Researchers from Vanderbilt University Medical Center suspected that longitudinal clinical data housed within EHRs could be used to identify patterns of rare phenotypes found among rare diseases and uncover individuals who might be affected. As they reported in Nature Medicine this week, the researchers developed a machine-learning based prediction model based on that idea and found it had high accuracy in identifying patients who underwent chromosomal microarray analysis, suggesting to the researchers that it could, in turn, identify individuals who may benefit from genetic testing more systematically.

"Patients with rare genetic diseases often face years of diagnostic odyssey before getting a genetic test, if they get one at all," lead author Douglas Ruderfer, an associate professor of medicine at Vanderbilt, said in a statement. "Our work could contribute to a more systematic and timely approach, alerting providers of patients that might benefit from a genetic test."

The researchers trained several models using data from a cohort of 2,286 patients who underwent chromosomal microarray testing and 9,144 matched controls who did not. They examined whether they could predict who had undergone genetic testing based on differences in diagnostic billing codes representing different phenotypes, or phecodes, in their EHRs. The best-performing model encompasses a random forest analysis and phecode counts as input.

That model further performed well when the researchers removed any phecodes that might have been from after the patients underwent genetic testing: It was able to correctly classify 87 percent of cases and 96 percent of controls.

While chromosomal microarray testing is often a first-line genetic test, the researchers noted that it is not the only type of genetic testing offered. They tested their model on a broader sample of 172,265 people, 10,074 of whom had visited a genetics clinic and 107,263 controls with no suspicion of genetic disease in their medical record. In this cohort, the model could also correctly classify patients with accuracy. They validated their model at Massachusetts General Brigham to find it had high accuracy at an external site.

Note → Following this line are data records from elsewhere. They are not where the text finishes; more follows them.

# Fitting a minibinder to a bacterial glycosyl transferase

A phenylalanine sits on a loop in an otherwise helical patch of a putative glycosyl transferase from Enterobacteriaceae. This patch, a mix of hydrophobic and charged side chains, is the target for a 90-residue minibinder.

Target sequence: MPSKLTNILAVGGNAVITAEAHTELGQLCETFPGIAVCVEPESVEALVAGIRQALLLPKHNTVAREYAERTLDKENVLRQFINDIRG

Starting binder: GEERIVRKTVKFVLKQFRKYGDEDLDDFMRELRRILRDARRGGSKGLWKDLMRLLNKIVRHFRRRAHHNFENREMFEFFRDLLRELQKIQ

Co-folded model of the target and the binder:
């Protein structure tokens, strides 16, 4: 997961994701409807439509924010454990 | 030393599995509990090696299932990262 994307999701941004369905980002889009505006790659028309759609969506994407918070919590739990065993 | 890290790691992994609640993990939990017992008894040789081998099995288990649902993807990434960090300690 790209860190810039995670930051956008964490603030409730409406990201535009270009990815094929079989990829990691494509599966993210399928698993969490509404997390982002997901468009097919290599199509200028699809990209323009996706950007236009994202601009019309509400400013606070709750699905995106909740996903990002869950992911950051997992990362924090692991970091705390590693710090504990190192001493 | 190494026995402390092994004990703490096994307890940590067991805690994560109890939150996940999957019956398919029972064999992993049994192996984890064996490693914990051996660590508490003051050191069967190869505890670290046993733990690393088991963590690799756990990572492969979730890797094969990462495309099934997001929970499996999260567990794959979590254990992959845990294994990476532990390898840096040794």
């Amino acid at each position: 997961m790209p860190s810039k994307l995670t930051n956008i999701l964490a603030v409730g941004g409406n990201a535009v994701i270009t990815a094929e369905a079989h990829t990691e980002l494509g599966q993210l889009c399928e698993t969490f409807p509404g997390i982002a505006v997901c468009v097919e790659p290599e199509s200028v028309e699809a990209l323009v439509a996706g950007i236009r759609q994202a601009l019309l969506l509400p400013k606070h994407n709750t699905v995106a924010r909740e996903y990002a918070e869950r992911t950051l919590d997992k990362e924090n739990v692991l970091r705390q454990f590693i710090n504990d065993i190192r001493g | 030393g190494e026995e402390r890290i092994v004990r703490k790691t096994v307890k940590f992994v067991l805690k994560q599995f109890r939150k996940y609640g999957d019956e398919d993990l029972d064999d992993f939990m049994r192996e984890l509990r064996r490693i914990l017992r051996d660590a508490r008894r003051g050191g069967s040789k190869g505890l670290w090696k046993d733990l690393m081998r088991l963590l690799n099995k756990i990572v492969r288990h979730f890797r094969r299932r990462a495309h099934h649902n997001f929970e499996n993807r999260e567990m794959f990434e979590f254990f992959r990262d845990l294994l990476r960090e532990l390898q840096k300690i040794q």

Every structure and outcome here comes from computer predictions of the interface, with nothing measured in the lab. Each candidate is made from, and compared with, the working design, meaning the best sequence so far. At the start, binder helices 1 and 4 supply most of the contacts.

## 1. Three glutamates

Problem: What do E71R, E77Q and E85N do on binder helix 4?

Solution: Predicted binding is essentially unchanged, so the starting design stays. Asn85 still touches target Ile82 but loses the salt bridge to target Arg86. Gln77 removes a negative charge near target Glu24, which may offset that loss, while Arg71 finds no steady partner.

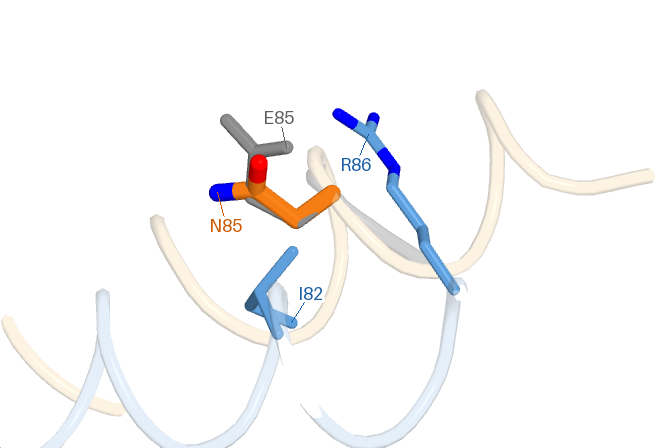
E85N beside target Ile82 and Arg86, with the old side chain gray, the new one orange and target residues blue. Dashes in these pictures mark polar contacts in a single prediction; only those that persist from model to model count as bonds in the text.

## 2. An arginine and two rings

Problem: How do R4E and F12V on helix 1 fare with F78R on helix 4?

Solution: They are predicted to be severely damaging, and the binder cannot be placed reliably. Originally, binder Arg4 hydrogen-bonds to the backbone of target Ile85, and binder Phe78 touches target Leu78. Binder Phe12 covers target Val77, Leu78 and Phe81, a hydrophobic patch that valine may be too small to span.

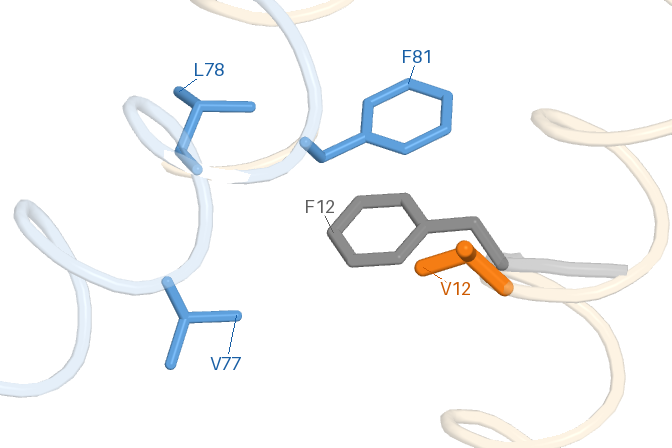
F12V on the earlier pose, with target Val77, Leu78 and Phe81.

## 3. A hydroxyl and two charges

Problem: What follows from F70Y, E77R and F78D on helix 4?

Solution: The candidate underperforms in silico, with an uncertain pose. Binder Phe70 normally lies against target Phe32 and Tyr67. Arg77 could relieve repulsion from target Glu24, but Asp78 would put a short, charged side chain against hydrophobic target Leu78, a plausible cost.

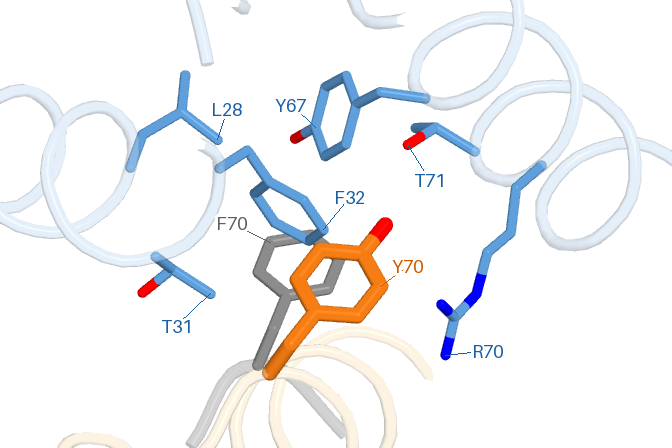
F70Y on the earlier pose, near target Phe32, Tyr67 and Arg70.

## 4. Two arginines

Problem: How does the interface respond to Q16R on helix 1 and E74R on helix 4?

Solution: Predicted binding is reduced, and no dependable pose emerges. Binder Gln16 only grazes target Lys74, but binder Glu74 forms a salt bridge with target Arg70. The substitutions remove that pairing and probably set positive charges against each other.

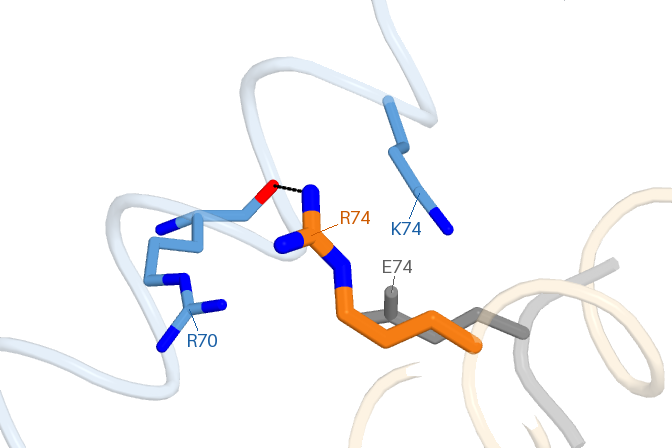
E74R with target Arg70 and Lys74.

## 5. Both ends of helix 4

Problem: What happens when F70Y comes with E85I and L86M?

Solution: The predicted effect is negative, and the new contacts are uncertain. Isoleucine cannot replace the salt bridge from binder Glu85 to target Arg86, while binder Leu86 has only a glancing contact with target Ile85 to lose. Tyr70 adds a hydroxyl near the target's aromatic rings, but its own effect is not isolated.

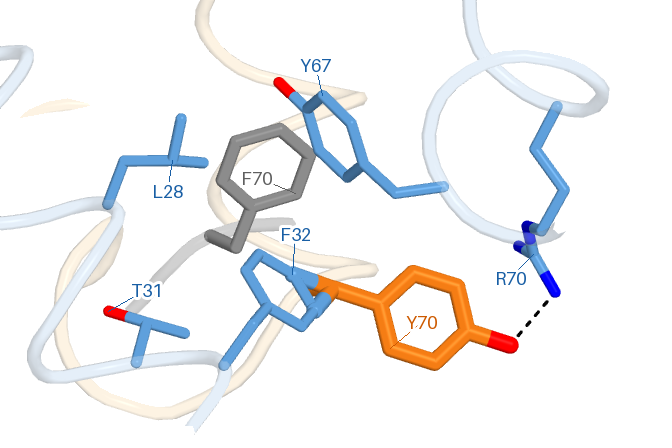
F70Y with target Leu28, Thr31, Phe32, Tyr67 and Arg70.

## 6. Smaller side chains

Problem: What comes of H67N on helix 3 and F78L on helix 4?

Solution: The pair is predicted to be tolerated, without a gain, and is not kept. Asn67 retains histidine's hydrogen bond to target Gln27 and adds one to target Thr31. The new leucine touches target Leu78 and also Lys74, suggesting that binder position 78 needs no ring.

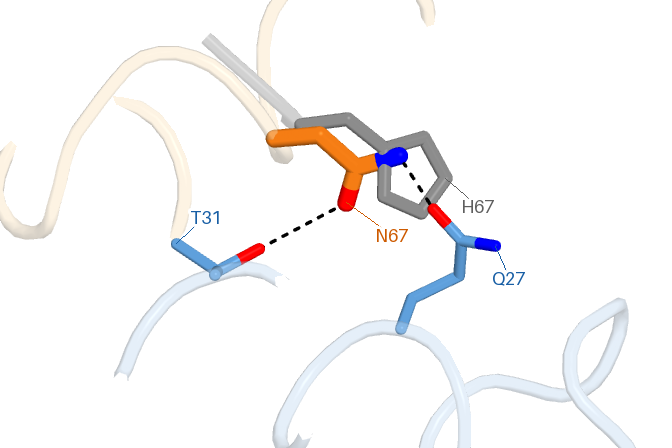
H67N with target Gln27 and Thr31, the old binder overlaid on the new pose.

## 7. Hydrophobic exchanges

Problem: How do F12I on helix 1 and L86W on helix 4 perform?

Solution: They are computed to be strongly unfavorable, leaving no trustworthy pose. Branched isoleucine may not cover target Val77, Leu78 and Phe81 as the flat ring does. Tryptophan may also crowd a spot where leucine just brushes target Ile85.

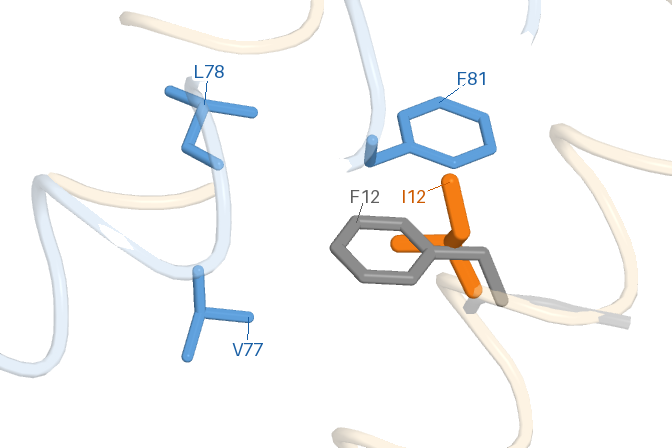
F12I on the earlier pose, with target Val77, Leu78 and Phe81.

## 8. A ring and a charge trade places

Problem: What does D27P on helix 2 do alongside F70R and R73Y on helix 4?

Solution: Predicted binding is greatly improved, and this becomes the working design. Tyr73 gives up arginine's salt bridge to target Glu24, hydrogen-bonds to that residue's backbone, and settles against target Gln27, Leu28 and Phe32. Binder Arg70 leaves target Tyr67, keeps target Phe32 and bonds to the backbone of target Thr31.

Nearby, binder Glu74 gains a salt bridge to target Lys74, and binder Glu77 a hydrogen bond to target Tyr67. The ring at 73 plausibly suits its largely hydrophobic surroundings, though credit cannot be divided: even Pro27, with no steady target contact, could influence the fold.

The researchers also tested their model on a set of 16 genetic diseases not in their training set, including Down syndrome and cystic fibrosis. They found it could identify patients with these more common genetic diseases, suggesting that the pattern of many rare phenotypes may hold across genetic diseases.

"After extensive validation demonstrated high predictive performance, we were really interested in assessing how an implementation of our model might compare to the current status quo for who receives a test, and what the results of those tests are," Ruderfer said.

He and his colleagues examined whether their model might be able to pick out patients for genetic testing before clinicians do. They estimated that their model would have suggested patients undergo testing months before they actually did. Depending on the threshold set, the model would have suggested testing between 122 days and 315 days earlier, on average.

The findings suggested to the researchers that their model could automate and systematize which patients are suspected of having a genetic disease and undergo genetic testing. They noted that their goal is to improve the identification of patients with genetic disease, not necessarily through wider testing but by making testing access more consistent and equitable.